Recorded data
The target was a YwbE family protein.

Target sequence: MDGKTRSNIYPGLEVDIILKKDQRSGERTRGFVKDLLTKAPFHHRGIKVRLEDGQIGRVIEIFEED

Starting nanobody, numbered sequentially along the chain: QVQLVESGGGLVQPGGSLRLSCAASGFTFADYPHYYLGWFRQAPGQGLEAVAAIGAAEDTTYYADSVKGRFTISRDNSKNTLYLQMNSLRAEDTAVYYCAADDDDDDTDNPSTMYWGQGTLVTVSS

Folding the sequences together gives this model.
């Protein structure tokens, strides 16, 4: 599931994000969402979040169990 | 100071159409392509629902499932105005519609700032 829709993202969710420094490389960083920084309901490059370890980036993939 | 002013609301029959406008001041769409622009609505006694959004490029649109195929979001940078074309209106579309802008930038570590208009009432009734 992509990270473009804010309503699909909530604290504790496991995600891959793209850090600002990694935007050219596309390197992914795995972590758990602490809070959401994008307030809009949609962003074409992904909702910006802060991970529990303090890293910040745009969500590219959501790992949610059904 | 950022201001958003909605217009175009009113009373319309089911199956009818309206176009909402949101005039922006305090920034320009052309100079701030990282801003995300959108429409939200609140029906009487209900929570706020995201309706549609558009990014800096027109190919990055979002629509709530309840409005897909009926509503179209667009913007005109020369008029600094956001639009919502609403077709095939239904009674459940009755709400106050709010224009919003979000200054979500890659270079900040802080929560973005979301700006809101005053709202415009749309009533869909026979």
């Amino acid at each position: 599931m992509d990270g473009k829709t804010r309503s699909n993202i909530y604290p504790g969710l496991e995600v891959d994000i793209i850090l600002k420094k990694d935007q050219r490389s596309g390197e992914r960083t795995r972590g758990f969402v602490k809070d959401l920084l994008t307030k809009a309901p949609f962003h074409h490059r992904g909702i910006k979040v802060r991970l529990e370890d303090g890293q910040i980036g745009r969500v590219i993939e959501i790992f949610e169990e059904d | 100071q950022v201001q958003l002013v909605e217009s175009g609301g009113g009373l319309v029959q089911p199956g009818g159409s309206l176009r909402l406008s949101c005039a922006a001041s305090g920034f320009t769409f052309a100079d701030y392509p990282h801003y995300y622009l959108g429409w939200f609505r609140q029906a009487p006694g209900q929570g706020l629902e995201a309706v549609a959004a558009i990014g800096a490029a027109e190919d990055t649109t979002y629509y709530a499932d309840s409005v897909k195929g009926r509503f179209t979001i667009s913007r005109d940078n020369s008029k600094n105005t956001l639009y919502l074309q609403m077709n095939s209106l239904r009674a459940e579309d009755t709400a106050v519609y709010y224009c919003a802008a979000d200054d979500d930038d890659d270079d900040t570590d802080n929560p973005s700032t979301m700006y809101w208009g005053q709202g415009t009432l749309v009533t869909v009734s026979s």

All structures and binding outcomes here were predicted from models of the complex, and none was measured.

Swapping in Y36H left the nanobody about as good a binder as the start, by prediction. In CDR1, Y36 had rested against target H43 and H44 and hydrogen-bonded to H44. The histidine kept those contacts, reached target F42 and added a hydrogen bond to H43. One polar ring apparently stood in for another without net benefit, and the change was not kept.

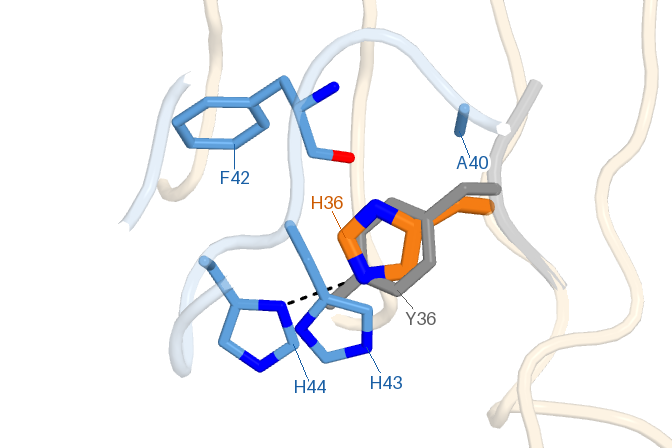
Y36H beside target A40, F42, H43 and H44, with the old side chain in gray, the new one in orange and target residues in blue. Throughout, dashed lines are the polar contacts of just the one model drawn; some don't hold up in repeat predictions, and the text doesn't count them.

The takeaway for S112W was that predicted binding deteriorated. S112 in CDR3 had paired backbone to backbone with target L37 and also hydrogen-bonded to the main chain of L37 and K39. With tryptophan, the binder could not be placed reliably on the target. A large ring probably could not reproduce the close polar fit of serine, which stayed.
--
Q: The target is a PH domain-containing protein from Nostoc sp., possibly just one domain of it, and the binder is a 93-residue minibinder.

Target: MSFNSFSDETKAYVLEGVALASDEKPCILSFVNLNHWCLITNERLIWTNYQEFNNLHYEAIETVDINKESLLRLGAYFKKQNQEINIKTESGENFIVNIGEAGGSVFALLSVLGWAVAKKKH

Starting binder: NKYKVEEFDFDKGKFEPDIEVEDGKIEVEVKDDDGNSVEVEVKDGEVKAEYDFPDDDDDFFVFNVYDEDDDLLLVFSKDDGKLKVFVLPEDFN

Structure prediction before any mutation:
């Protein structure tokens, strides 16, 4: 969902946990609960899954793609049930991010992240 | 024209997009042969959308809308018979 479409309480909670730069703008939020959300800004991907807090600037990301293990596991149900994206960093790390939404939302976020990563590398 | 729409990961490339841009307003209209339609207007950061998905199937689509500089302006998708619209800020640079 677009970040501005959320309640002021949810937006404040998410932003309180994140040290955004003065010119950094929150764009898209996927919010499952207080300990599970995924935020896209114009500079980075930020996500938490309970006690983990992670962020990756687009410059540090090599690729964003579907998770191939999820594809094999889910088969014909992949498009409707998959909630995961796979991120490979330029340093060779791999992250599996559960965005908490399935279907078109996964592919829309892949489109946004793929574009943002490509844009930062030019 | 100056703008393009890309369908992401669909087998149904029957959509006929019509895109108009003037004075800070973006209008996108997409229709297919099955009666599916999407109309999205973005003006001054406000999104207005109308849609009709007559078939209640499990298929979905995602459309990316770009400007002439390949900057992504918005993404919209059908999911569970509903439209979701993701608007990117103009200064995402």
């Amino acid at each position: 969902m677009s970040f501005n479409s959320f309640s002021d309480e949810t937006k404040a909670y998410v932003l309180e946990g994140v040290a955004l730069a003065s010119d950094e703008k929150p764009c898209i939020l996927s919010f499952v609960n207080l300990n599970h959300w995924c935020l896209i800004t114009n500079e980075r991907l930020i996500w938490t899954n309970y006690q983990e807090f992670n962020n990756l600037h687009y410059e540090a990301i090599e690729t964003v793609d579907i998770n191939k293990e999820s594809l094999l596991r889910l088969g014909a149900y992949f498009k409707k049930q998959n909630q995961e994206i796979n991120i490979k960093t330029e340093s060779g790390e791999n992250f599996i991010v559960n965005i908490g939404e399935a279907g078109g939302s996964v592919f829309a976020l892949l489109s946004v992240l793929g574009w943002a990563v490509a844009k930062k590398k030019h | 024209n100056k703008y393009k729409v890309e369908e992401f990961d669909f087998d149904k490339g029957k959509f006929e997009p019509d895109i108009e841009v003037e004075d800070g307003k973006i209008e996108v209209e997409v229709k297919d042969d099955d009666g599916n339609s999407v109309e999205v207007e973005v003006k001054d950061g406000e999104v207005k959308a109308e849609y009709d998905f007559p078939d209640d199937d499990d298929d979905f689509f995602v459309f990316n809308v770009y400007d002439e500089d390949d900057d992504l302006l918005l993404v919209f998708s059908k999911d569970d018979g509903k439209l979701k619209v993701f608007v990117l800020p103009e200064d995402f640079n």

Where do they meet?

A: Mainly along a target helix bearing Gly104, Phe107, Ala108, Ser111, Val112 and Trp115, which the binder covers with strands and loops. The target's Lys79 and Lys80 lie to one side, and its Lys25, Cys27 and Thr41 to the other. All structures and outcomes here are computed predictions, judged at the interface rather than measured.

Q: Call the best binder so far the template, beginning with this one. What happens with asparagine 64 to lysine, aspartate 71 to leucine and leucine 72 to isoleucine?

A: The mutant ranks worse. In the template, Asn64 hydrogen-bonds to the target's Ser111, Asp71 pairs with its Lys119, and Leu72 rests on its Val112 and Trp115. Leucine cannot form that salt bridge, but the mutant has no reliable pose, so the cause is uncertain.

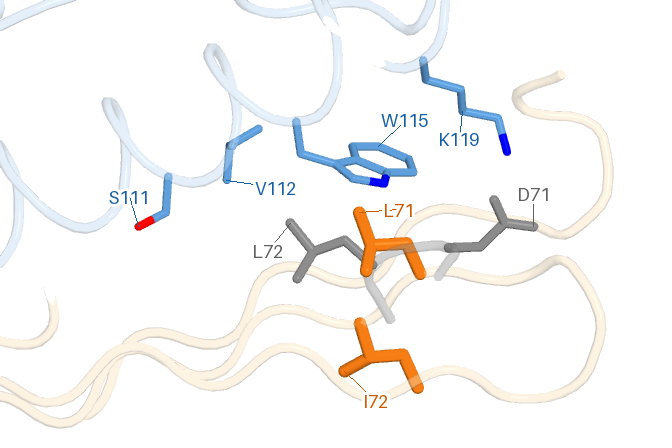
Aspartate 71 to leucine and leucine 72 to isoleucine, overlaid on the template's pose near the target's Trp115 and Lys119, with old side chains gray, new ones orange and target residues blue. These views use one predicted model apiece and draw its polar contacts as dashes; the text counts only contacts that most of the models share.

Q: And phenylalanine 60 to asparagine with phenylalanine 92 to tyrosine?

Description of the task:
From the records above, return each line that has the string "nanobody".

Response to the exercise:
Starting nanobody, numbered sequentially along the chain: QVQLVESGGGLVQPGGSLRLSCAASGFTFADYPHYYLGWFRQAPGQGLEAVAAIGAAEDTTYYADSVKGRFTISRDNSKNTLYLQMNSLRAEDTAVYYCAADDDDDDTDNPSTMYWGQGTLVTVSS
Swapping in Y36H left the nanobody about as good a binder as the start, by prediction. In CDR1, Y36 had rested against target H43 and H44 and hydrogen-bonded to H44. The histidine kept those contacts, reached target F42 and added a hydrogen bond to H43. One polar ring apparently stood in for another without net benefit, and the change was not kept.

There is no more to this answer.